**GIVEN ENTRIES**.

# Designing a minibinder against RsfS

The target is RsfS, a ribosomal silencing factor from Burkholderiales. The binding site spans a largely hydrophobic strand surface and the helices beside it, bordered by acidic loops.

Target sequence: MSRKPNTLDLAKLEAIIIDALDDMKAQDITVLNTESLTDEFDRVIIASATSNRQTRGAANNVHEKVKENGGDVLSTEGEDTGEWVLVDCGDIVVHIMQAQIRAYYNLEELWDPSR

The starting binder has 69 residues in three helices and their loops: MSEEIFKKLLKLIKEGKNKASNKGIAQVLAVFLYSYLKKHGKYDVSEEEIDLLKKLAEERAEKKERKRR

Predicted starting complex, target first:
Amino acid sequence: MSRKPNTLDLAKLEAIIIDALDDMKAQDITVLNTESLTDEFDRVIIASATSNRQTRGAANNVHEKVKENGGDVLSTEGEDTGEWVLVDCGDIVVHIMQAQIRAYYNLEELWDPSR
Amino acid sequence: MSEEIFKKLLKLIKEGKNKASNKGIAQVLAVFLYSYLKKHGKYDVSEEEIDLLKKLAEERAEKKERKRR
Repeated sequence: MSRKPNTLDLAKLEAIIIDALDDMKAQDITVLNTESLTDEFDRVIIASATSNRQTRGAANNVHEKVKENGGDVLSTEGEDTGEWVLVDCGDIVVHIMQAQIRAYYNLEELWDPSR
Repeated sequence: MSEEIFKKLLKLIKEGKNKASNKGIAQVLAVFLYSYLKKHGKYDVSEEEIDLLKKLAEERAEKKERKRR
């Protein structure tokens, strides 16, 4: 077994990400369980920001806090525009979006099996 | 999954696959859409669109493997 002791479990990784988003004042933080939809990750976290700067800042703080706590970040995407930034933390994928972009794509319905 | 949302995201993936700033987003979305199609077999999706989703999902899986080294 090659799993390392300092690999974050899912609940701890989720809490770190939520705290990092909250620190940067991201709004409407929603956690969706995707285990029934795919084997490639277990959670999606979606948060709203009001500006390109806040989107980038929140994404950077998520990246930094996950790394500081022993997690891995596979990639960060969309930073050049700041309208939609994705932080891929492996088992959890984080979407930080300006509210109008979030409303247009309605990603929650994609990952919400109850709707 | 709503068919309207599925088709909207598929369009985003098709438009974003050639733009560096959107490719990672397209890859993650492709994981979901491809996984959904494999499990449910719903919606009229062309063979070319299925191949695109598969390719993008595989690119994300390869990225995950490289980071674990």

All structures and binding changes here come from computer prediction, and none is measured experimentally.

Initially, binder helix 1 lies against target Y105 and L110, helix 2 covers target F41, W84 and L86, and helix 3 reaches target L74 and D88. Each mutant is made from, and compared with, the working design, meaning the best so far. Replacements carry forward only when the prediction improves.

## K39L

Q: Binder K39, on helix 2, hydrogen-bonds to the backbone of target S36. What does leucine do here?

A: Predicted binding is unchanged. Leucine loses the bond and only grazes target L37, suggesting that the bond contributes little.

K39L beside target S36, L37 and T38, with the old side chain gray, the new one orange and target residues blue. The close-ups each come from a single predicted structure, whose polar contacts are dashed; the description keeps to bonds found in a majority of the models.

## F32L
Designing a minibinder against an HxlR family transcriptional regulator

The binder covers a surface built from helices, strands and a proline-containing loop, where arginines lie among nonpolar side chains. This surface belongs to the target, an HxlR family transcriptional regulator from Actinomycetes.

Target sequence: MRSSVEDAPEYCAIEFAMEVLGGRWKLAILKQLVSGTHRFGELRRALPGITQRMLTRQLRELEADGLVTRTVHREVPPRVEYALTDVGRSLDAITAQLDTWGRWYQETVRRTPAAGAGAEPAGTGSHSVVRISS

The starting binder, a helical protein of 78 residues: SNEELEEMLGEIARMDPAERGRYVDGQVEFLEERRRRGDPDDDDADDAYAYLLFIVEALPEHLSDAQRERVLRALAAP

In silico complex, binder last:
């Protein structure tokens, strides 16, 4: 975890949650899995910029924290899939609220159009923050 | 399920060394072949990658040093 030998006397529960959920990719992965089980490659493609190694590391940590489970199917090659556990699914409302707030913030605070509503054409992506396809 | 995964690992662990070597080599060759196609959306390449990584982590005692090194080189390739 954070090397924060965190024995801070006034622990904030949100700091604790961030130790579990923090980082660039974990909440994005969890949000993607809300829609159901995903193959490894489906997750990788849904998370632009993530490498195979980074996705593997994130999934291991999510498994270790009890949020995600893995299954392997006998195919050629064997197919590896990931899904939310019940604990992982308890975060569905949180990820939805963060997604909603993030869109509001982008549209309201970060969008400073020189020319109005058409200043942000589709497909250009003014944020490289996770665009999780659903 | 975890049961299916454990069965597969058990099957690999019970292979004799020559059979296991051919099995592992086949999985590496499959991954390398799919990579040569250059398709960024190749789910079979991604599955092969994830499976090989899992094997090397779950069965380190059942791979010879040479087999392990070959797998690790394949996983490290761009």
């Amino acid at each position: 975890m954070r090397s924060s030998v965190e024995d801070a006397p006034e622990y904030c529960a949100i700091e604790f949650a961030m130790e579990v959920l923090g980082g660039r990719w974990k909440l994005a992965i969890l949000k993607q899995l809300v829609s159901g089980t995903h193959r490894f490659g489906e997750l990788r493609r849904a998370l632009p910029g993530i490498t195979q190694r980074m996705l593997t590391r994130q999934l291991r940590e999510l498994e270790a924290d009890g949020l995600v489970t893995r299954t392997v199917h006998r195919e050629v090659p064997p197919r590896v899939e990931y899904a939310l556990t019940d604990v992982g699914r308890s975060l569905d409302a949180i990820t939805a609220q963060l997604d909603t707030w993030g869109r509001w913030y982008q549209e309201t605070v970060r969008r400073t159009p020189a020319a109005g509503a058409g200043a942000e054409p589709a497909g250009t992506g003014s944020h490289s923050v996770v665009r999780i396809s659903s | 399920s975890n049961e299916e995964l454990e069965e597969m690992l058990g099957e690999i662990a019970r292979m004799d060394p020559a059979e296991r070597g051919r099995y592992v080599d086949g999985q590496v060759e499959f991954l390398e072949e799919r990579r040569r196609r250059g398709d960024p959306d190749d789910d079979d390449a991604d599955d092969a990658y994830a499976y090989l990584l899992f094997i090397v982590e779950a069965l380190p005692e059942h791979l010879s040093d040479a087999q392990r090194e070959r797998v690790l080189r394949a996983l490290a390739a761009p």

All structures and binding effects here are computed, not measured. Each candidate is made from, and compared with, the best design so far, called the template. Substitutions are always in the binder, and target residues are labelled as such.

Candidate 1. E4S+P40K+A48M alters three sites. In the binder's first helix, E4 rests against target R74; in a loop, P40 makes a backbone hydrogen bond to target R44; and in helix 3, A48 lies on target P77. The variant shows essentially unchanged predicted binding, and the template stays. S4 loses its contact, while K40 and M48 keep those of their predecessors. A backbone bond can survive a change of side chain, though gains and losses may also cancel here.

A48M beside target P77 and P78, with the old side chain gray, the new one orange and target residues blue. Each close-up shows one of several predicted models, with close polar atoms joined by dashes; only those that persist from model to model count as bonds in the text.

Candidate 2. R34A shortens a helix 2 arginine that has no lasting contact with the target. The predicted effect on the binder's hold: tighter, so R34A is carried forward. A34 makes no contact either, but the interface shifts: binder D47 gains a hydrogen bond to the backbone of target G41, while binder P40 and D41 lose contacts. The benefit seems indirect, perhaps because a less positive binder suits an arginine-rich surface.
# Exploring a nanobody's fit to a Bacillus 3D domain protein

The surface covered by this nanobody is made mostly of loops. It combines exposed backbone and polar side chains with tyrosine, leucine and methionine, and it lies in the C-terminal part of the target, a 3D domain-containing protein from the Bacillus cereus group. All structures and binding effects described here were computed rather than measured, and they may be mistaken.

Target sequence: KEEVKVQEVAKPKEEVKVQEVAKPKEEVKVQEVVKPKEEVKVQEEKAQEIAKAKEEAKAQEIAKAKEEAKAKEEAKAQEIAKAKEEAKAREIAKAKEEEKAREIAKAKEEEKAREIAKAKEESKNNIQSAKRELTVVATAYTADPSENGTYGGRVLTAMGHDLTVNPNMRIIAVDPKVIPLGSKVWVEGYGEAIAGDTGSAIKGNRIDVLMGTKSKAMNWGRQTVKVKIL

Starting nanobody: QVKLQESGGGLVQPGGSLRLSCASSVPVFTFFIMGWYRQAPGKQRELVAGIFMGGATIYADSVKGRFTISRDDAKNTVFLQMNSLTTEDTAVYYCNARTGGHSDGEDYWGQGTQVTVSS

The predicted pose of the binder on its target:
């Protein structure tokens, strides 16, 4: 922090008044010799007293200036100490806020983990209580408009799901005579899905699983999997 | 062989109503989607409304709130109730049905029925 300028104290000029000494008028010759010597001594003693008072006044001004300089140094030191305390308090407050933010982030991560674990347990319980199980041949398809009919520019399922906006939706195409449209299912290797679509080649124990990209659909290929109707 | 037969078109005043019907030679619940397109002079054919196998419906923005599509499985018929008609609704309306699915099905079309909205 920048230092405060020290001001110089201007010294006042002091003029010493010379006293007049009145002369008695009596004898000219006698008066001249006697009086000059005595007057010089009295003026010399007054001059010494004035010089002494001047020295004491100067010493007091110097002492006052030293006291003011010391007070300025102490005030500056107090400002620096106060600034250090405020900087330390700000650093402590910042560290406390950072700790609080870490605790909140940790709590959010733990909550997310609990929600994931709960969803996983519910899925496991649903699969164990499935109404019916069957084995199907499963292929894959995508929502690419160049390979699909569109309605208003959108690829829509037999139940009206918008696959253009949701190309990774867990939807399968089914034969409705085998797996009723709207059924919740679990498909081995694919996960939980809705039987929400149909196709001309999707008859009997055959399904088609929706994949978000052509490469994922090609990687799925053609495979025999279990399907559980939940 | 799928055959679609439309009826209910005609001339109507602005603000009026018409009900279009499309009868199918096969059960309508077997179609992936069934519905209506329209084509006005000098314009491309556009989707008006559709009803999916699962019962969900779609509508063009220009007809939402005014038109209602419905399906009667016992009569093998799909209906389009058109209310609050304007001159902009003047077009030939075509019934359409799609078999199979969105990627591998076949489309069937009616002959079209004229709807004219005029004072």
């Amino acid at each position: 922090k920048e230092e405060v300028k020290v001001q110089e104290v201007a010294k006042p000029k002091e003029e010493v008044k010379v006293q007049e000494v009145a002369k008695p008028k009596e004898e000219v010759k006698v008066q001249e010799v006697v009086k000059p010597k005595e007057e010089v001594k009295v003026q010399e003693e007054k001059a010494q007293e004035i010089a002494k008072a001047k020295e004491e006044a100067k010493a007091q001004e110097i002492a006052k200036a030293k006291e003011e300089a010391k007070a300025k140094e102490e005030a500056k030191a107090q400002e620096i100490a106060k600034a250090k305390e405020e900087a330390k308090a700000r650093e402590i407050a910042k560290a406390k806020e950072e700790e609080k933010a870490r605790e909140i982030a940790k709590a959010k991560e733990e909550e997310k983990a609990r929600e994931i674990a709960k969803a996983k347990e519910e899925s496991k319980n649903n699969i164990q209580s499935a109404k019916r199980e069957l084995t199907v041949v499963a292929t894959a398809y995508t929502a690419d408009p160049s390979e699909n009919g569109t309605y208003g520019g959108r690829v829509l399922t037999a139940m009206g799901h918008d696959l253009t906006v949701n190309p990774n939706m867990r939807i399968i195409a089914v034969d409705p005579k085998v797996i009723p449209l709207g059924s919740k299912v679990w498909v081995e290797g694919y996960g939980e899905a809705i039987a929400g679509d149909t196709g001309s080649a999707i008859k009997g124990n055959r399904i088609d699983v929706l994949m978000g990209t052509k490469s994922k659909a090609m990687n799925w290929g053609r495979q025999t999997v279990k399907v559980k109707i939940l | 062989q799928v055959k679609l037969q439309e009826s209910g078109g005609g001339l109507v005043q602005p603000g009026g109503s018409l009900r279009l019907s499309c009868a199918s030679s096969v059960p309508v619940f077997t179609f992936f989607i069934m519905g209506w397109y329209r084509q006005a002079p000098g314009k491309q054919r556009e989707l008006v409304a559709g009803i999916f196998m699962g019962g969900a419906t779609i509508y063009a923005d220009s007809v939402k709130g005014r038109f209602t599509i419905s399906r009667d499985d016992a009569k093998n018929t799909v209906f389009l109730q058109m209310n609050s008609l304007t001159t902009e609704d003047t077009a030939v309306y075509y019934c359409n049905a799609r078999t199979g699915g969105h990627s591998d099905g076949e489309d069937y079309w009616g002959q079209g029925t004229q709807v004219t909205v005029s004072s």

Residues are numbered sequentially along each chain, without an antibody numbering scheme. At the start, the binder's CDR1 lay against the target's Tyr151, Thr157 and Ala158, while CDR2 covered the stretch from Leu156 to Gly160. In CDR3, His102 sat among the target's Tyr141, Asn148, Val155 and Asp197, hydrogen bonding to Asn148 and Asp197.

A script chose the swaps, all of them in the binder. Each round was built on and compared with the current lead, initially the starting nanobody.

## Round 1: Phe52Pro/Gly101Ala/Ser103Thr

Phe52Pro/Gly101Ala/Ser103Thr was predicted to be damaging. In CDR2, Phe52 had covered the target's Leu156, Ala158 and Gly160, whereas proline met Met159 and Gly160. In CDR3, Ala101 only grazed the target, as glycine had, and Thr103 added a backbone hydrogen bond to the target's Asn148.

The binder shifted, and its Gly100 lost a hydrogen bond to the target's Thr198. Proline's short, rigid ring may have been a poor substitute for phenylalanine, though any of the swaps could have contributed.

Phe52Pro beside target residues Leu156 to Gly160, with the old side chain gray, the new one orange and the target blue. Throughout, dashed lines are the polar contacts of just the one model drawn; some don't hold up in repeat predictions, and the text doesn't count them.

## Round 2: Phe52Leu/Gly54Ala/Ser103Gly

**TASK DESCRIPTION**. Give again exactly, and only, the lines above starting at the one with "# Exploring a" and ending at the one with "The predicted pose".

**WRITTEN ANSWER**.
# Exploring a nanobody's fit to a Bacillus 3D domain protein

The surface covered by this nanobody is made mostly of loops. It combines exposed backbone and polar side chains with tyrosine, leucine and methionine, and it lies in the C-terminal part of the target, a 3D domain-containing protein from the Bacillus cereus group. All structures and binding effects described here were computed rather than measured, and they may be mistaken.

Target sequence: KEEVKVQEVAKPKEEVKVQEVAKPKEEVKVQEVVKPKEEVKVQEEKAQEIAKAKEEAKAQEIAKAKEEAKAKEEAKAQEIAKAKEEAKAREIAKAKEEEKAREIAKAKEEEKAREIAKAKEESKNNIQSAKRELTVVATAYTADPSENGTYGGRVLTAMGHDLTVNPNMRIIAVDPKVIPLGSKVWVEGYGEAIAGDTGSAIKGNRIDVLMGTKSKAMNWGRQTVKVKIL

Starting nanobody: QVKLQESGGGLVQPGGSLRLSCASSVPVFTFFIMGWYRQAPGKQRELVAGIFMGGATIYADSVKGRFTISRDDAKNTVFLQMNSLTTEDTAVYYCNARTGGHSDGEDYWGQGTQVTVSS

The predicted pose of the binder on its target:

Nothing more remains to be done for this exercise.